百草听不下去,将手中的茶杯往桌上狠狠一放,顿时水花四溅,衣服上、袖子上、桌子上都是飞出来的茶水和茶叶。梦蝶被他俩这突如其来的争吵惊住了,这会听见这茶水声才终于反应过来,赶紧把烂柯拉了出去,生怕迟一步他俩就要打起来。
百草独自坐在大堂里,一股穿堂风吹进来,吹在他沾了茶湿漉漉的衣服上袖口上,只觉得一股冷意顺着衣袖钻进身体里,通体僵硬。

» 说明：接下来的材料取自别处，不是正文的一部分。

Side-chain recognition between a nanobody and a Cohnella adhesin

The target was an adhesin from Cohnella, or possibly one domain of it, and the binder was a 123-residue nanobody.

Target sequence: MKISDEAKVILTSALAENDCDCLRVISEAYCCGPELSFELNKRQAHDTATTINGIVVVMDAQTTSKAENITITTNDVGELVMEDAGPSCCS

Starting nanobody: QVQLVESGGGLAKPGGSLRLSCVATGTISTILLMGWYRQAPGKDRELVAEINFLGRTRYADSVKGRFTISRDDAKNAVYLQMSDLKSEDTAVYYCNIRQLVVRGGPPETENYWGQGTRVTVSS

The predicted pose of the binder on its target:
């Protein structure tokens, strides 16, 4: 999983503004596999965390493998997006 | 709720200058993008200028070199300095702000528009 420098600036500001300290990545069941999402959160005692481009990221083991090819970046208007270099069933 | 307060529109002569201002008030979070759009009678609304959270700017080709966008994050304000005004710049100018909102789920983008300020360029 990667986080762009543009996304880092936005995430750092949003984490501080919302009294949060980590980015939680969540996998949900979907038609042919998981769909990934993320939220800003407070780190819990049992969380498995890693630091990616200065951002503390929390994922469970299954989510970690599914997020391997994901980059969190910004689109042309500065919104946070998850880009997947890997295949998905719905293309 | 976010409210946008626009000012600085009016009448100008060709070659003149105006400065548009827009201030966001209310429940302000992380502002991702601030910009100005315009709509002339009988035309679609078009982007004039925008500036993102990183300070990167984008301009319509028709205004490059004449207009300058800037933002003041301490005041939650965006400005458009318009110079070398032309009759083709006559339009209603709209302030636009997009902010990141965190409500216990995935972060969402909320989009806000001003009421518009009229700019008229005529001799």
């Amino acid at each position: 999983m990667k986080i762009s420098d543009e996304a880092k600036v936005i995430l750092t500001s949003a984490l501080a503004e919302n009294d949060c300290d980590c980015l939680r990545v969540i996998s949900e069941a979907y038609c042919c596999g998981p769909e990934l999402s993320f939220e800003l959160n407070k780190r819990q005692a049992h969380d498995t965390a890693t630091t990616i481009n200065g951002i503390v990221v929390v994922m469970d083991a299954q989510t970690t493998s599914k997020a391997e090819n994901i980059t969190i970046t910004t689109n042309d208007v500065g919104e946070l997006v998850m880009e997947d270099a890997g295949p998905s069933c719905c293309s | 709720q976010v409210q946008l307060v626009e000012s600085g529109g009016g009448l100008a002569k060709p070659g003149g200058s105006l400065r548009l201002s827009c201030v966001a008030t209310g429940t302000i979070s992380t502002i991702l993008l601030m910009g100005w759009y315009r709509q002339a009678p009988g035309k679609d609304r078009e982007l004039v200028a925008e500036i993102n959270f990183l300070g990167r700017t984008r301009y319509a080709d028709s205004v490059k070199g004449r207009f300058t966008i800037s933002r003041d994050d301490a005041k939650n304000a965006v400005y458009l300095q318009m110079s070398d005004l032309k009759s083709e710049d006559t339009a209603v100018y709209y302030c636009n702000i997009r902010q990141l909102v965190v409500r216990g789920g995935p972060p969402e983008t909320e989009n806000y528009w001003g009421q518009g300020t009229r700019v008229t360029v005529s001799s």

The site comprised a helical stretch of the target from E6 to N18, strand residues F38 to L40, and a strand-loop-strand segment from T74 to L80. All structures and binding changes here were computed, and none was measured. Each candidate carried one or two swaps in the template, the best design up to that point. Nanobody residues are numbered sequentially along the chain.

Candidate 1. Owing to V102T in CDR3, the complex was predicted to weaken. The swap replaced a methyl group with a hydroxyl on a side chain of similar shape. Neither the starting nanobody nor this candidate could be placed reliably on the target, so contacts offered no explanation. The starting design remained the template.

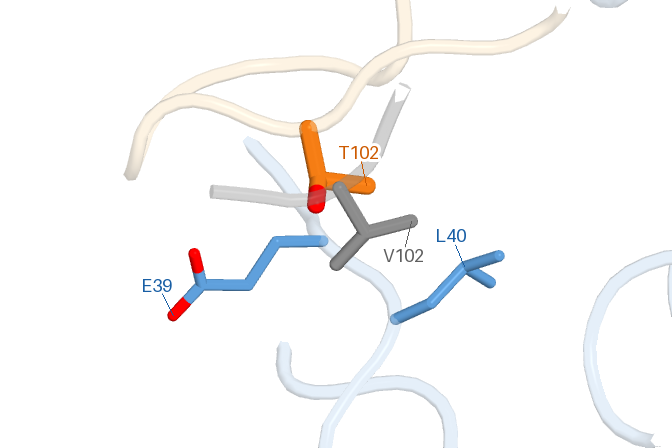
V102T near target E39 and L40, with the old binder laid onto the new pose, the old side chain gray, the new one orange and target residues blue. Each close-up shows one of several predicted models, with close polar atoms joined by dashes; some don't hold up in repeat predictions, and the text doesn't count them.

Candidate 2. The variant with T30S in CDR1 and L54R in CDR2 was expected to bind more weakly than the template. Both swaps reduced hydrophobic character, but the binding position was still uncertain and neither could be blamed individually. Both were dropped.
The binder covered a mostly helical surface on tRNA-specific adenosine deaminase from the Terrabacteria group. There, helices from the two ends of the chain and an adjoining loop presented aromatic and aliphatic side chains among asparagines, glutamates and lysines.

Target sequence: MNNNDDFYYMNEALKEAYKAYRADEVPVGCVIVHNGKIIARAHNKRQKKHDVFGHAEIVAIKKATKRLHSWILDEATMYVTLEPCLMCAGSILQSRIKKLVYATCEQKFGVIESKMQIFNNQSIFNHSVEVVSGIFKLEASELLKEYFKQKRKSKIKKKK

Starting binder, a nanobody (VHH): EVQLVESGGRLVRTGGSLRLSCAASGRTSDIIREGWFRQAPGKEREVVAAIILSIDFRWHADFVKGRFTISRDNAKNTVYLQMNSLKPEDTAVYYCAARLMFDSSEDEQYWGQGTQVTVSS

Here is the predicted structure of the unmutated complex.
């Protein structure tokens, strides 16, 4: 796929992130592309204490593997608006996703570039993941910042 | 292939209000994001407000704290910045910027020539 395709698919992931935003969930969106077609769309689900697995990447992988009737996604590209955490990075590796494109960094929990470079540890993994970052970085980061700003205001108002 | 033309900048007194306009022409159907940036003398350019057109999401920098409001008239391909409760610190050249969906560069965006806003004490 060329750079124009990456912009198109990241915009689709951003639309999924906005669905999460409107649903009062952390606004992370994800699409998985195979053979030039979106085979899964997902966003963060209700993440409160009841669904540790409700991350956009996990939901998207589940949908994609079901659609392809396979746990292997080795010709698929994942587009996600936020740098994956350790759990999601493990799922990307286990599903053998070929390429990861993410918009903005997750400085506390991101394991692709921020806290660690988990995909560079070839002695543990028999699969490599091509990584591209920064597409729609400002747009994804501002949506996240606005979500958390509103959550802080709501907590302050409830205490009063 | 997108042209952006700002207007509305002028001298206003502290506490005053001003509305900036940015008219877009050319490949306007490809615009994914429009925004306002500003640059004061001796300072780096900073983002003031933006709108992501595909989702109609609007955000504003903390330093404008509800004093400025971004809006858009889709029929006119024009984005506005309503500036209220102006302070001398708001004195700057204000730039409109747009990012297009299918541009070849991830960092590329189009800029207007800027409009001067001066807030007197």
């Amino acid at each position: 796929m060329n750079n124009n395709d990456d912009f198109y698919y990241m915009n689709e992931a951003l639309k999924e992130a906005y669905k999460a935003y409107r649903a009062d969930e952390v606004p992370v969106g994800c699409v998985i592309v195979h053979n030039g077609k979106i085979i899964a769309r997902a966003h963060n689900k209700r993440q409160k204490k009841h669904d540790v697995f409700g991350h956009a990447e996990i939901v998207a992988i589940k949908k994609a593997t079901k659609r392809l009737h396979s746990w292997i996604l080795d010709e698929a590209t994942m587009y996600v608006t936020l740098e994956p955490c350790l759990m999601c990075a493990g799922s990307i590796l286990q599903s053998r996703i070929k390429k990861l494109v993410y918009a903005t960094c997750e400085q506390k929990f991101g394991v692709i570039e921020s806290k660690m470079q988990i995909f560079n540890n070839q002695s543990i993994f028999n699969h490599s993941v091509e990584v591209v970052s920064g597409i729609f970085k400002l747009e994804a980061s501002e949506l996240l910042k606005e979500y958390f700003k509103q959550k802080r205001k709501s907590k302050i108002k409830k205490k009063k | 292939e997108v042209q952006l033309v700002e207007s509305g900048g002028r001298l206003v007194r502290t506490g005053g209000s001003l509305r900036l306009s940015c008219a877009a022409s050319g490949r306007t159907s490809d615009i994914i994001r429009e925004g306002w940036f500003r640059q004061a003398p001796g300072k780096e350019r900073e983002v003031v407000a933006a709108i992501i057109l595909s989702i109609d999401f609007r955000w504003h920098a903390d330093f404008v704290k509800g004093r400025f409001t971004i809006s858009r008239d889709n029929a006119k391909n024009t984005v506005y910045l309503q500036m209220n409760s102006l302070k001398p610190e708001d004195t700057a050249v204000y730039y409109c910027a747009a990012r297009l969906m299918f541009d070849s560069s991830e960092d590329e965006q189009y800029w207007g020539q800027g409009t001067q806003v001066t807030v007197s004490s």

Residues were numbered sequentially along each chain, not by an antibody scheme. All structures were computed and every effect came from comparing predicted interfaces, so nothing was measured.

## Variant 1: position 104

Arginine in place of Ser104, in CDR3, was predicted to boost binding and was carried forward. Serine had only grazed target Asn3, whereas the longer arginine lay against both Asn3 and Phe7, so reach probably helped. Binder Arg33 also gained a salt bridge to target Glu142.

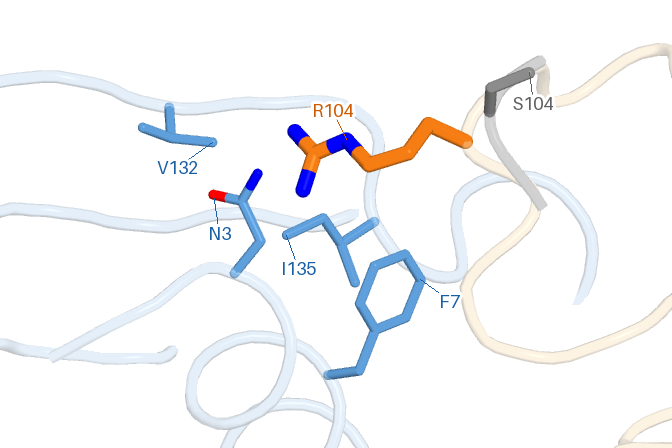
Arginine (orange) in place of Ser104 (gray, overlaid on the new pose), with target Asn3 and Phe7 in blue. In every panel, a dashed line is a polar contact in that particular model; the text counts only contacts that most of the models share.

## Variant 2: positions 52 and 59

心中怒火压抑不下,良久才克制住自己的情绪,离开了大堂,今日梦师会就这样草草结束。
梦师会不欢而散,百草回了卧房没再出来,梦蝶则是拉着烂柯去了他的卧房,说是要盯着他怕他再去找百草的麻烦,结果自己先犯困,在烂柯的房里睡了过去。槐安先行离开了梦师会,自然也不知道会上发生了什么事,入夜后只觉得乏闷,想着出来院中散散心。
槐安来到复刻的梦池旁坐下,下巴枕着一只手臂,另一只手则无意识地扫过那假梦池的水面,带起圈圈涟漪。她把手伸入池内,似乎是想从里头掏出一块装饰用的梦石出来,还没抓到那石头,就听见身后不作掩饰的脚步声逼近。
“这一池都是假梦石,苍夜告诉我的。”梦蝶眨巴眨巴眼睛,从池子里随手捞起一颗石头递给槐安看,“之前苍夜在的时候,我曾经想着偷偷拿几块梦石回去造梦用,结果被他抓个正着,他就悄悄告诉我,其实这些梦石都是用普通的石头伪装出来的。”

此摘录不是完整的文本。